Efficient Bayesian Social Learning on Trees

We consider a set of agents who are attempting to iteratively learn the 'state of the world' from their neighbors in a social network. Each agent initially receives a noisy observation of the true state of the world. The agents then repeatedly 'vote' and observe the votes of some of their peers, from which they gain more information. The agents' calculations are Bayesian and aim to myopically maximize the expected utility at each iteration. This model, introduced by Gale and Kariv (2003), is a natural approach to learning on networks. However, it has been criticized, chiefly because the agents' decision rule appears to become computationally intractable as the number of iterations advances. For instance, a dynamic programming approach (part of this work) has running time that is exponentially large in \min(n, (d-1)^t), where n is the number of agents.
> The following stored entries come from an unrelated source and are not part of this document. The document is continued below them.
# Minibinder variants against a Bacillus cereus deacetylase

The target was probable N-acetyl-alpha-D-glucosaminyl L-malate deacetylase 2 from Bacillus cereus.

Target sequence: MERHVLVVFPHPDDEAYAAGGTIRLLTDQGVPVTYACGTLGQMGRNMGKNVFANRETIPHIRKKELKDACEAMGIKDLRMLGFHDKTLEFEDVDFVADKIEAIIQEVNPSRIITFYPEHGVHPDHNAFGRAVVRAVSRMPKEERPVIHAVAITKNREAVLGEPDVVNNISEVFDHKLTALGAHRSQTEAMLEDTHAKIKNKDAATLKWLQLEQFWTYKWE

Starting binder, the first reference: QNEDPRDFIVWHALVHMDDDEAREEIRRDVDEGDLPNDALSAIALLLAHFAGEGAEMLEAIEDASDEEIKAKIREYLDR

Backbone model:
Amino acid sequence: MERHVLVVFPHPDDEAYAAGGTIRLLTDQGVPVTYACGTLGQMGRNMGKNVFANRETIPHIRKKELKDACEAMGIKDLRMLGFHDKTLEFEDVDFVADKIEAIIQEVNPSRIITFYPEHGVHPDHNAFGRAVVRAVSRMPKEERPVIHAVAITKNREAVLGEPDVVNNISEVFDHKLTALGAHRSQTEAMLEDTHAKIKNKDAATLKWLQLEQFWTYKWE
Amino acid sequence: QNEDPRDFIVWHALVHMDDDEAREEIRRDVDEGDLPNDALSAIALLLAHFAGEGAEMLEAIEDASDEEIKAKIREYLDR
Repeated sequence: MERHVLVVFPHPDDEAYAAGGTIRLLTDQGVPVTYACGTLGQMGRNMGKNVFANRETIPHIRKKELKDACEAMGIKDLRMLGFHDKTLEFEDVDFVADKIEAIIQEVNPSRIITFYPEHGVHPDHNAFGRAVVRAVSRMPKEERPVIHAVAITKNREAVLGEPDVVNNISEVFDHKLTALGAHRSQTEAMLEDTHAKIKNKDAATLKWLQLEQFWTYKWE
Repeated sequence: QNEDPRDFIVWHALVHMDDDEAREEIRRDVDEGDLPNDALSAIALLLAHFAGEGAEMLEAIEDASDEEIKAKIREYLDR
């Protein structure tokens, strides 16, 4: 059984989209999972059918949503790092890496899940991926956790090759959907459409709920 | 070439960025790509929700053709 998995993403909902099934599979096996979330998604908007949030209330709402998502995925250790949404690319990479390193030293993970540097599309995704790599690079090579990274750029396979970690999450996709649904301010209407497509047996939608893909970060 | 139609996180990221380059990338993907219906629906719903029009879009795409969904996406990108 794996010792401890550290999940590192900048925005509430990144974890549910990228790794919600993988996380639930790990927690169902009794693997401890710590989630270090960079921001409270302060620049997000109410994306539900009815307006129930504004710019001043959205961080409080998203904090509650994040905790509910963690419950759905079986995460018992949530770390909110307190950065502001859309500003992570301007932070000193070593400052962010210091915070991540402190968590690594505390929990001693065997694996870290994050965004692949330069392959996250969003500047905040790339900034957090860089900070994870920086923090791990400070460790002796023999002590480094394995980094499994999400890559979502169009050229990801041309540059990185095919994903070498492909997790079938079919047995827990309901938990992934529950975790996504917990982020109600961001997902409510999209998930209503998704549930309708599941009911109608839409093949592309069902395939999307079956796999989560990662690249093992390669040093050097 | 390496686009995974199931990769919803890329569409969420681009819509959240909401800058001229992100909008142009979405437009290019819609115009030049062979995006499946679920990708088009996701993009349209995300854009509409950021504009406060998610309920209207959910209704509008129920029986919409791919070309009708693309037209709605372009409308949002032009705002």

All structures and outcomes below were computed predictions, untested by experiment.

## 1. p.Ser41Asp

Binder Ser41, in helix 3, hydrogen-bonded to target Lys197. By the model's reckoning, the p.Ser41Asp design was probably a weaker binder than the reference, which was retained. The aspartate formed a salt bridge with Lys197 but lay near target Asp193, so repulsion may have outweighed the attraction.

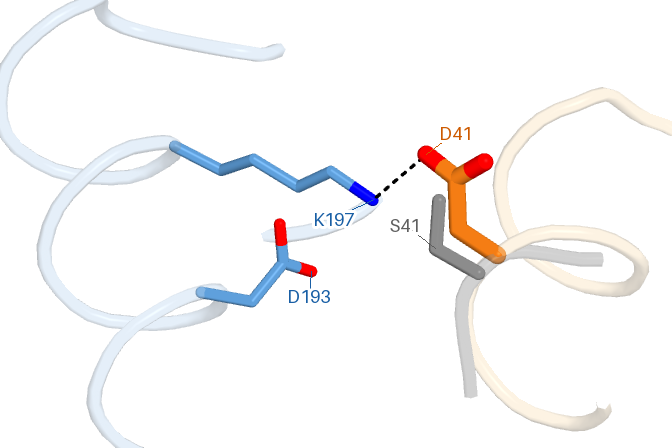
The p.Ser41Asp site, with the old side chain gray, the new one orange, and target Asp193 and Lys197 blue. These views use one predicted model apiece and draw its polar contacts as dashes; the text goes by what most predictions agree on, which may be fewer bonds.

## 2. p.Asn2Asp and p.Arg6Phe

We provide a new algorithm to perform the agents' computations on locally tree-like graphs. Our algorithm uses the dynamic cavity method to drastically reduce computational effort. Let d be the maximum degree and t be the iteration number. The computational effort needed per agent is exponential only in O(td) (note that the number of possible information sets of a neighbor at time t is itself exponential in td). Under appropriate assumptions on the rate of convergence, we deduce that each agent is only required to spend polylogarithmic (in 1/\eps) computational effort to approximately learn the true state of the world with error probability \eps, on regular trees of degree at least five. We provide numerical and other evidence to justify our assumption on convergence rate. We extend our results in various directions, including loopy graphs. Our results indicate efficiency of iterative Bayesian social learning in a wide range of situations, contrary to widely held beliefs.